Но Елизавета Николаевна сама смогла взять себя в руки.
– Вы простите, что пришла к вам, но я когда узнала, что Всеволод Михайлович… – сглотнула она страшное слово, – сразу приехала. На кладбище была. Хотела с Евгением Михайловичем встретиться, просто поговорить, расспросить… – Глаза Елизаветы Николаевны были несчастными и виноватыми, – но там я узнала, Надежда Михайловна, жена… то есть сестра ее, то есть… Вы понимаете?
– Конечно, конечно, – закивал головой Илья Ефимович. Всеволод Михайлович и его брат женились на родных сестрах, потому, конечно, и неловко.

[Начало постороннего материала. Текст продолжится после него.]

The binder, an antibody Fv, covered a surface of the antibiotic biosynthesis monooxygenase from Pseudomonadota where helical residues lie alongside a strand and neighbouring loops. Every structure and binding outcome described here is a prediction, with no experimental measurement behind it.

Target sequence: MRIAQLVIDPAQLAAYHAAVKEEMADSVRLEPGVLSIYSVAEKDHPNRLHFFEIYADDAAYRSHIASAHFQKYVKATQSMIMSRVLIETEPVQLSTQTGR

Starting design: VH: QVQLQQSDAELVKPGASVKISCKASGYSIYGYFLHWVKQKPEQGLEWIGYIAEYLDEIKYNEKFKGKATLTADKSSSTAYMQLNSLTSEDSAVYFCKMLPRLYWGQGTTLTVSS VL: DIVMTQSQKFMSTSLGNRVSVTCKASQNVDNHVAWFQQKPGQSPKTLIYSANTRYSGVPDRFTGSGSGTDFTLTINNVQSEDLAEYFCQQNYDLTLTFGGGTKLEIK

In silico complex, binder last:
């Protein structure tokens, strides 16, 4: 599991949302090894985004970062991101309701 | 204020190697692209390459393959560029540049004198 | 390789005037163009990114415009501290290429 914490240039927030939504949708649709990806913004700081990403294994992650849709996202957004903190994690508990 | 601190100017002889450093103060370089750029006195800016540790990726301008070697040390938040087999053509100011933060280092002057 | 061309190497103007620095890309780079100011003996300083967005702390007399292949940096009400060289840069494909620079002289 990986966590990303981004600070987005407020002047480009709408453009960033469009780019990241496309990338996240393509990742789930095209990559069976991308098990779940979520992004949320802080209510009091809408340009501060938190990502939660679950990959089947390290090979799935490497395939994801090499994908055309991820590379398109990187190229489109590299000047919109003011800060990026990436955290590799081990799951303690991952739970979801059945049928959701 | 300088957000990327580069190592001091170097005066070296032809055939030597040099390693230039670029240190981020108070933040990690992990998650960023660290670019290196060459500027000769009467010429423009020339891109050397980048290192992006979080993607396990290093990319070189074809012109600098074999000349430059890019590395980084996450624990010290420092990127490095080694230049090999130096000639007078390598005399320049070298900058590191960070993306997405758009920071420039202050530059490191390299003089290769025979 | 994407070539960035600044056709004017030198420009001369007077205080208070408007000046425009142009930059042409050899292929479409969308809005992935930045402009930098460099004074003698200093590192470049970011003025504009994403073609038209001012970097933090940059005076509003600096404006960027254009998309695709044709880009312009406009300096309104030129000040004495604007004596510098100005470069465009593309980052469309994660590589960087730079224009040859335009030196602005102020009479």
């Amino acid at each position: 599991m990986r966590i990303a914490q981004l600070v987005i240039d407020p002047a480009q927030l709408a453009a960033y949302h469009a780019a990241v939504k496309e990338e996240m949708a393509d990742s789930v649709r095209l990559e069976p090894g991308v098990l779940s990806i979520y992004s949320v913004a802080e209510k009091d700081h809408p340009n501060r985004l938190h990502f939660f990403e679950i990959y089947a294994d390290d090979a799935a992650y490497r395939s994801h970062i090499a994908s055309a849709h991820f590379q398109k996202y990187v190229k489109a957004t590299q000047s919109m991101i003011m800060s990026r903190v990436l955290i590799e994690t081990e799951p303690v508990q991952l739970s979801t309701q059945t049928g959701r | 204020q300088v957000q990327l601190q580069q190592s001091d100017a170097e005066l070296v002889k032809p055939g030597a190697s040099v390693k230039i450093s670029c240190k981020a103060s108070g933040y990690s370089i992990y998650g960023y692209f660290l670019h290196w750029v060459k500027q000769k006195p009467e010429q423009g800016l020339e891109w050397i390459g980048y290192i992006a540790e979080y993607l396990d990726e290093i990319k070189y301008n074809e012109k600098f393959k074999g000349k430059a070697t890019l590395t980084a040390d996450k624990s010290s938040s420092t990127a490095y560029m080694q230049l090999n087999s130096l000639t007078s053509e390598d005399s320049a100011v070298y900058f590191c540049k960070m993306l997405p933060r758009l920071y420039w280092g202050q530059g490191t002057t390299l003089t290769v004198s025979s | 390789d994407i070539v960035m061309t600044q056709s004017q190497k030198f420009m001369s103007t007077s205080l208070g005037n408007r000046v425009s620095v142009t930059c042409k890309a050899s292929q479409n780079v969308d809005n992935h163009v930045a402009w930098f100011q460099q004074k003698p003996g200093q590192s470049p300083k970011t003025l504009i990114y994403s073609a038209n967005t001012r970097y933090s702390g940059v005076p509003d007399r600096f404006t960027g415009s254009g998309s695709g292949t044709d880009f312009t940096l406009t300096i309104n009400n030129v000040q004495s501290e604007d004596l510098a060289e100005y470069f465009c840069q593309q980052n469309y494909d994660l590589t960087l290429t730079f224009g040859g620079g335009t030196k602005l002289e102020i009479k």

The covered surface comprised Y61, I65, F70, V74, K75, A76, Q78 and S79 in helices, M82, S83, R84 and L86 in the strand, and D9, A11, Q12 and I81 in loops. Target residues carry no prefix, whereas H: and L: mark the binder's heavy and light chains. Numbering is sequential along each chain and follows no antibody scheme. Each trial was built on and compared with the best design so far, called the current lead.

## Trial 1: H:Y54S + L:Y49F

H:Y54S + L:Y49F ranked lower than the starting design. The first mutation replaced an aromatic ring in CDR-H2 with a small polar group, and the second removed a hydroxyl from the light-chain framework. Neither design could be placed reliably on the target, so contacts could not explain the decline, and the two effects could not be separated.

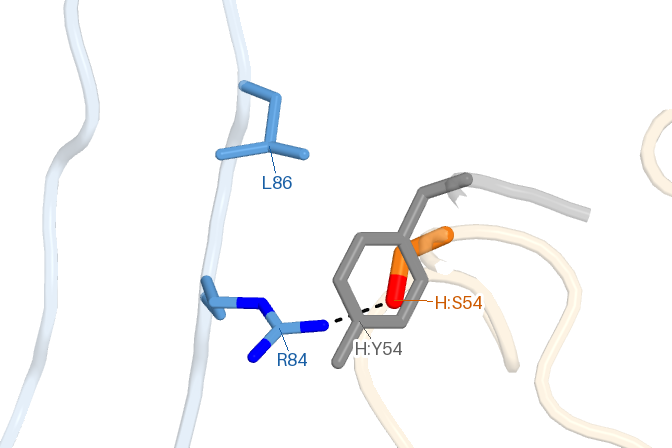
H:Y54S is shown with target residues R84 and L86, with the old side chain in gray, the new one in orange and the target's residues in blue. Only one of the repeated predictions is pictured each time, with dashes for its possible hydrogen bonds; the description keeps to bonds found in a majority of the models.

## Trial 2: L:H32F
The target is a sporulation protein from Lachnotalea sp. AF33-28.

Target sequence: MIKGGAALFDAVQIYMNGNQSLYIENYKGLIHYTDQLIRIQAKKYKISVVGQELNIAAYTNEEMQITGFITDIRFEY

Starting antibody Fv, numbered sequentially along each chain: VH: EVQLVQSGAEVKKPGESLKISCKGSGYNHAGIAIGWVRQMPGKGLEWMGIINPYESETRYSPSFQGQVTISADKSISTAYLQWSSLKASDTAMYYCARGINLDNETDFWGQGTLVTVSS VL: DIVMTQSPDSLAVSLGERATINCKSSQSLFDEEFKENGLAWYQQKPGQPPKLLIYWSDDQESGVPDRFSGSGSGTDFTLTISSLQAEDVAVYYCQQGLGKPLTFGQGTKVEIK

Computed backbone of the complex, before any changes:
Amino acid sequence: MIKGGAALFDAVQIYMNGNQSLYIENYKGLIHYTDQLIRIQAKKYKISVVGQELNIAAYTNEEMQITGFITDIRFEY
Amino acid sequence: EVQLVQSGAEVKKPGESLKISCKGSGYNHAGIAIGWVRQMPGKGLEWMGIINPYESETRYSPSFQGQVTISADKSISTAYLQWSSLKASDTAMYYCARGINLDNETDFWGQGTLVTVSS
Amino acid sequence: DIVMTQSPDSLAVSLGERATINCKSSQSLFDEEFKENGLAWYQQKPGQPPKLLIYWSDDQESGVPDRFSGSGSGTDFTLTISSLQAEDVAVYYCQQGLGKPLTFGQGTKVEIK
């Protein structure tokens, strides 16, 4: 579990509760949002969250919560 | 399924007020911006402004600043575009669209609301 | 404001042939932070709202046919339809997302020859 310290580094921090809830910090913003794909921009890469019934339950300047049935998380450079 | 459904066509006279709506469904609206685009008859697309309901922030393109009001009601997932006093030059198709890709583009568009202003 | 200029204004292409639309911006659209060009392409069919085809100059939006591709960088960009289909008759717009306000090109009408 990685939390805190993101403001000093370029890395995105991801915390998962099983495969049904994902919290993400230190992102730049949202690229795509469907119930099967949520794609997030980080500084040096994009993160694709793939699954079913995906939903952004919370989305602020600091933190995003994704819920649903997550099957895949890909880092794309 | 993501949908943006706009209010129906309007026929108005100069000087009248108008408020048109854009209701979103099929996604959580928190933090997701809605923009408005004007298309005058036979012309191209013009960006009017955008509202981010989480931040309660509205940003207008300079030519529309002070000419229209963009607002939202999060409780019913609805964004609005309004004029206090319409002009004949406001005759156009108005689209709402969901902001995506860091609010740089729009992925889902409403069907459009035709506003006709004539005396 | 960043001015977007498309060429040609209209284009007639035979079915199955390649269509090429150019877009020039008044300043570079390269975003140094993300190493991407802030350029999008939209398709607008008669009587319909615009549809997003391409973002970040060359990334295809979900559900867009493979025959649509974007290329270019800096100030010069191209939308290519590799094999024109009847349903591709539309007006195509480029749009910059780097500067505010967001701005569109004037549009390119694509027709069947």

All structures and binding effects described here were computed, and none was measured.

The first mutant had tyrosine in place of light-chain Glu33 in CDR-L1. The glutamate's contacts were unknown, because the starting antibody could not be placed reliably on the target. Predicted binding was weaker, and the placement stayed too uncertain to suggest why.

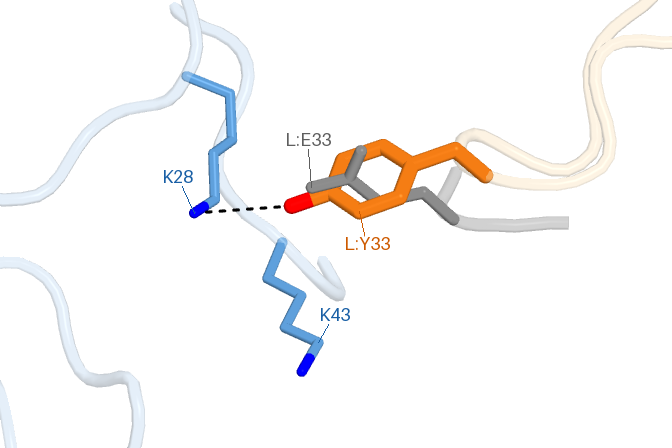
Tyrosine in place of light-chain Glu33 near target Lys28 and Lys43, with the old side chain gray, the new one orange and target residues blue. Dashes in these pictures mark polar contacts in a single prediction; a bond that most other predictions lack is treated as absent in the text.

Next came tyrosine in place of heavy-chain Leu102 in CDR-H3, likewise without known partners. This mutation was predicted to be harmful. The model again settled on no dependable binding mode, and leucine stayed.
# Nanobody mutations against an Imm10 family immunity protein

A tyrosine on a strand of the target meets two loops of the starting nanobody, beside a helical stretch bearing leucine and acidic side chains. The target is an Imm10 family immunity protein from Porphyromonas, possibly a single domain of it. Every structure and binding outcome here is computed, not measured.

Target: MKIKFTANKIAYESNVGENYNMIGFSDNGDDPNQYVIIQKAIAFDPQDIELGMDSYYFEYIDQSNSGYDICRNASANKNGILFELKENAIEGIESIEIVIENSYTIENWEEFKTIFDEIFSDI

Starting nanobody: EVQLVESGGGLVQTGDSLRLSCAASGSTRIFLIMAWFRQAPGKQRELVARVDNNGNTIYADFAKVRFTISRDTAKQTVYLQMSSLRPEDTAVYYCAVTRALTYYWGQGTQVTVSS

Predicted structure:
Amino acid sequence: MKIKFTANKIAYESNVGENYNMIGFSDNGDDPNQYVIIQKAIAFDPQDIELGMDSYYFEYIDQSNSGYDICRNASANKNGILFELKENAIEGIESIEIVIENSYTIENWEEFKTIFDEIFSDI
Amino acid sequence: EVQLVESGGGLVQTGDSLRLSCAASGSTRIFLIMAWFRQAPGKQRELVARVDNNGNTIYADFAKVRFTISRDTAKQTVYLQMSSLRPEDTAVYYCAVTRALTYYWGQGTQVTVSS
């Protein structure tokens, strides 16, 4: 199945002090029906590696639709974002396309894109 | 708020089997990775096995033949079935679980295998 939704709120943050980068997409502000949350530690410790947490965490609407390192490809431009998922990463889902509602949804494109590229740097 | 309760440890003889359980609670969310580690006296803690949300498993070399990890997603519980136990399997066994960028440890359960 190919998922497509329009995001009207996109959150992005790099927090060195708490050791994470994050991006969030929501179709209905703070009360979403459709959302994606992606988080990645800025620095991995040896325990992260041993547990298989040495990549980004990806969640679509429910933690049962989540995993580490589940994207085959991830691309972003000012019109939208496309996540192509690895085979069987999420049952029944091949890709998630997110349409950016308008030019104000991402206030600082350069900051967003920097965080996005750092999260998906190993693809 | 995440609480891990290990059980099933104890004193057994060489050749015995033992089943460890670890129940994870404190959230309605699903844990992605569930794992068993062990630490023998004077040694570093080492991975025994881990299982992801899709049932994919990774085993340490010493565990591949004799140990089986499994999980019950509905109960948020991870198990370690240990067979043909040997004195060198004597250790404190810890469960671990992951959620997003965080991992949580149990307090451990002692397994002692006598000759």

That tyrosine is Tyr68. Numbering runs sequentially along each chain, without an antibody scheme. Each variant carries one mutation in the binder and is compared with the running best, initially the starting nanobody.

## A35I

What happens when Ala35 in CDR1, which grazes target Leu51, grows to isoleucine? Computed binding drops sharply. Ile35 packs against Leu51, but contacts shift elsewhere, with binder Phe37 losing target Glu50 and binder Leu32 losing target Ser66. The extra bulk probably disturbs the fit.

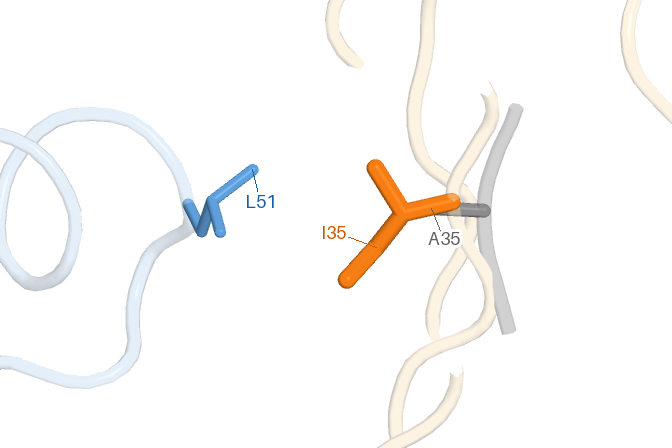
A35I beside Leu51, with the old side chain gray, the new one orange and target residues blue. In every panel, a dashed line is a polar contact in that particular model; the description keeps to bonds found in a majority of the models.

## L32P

– Я знаю, он был дружен с вами. Я видела вашу картину «Иван Грозный…». Потрясающе! И царевич Иван! Как точно вы разглядели отчаянную обреченность, свойственную Всеволоду Михайловичу. Я потом неделю спать не могла. Так и виделась мне темная комната, и он на залитом кровью полу. Только я все не царевича Ивана видела, а самого Всеволода Михайловича. И вот теперь… – Она снова всхлипнула. – Расскажите мне, умоляю вас, как это случилось. Я должна знать! Прошу вас, умоляю! В газетах ничего нет.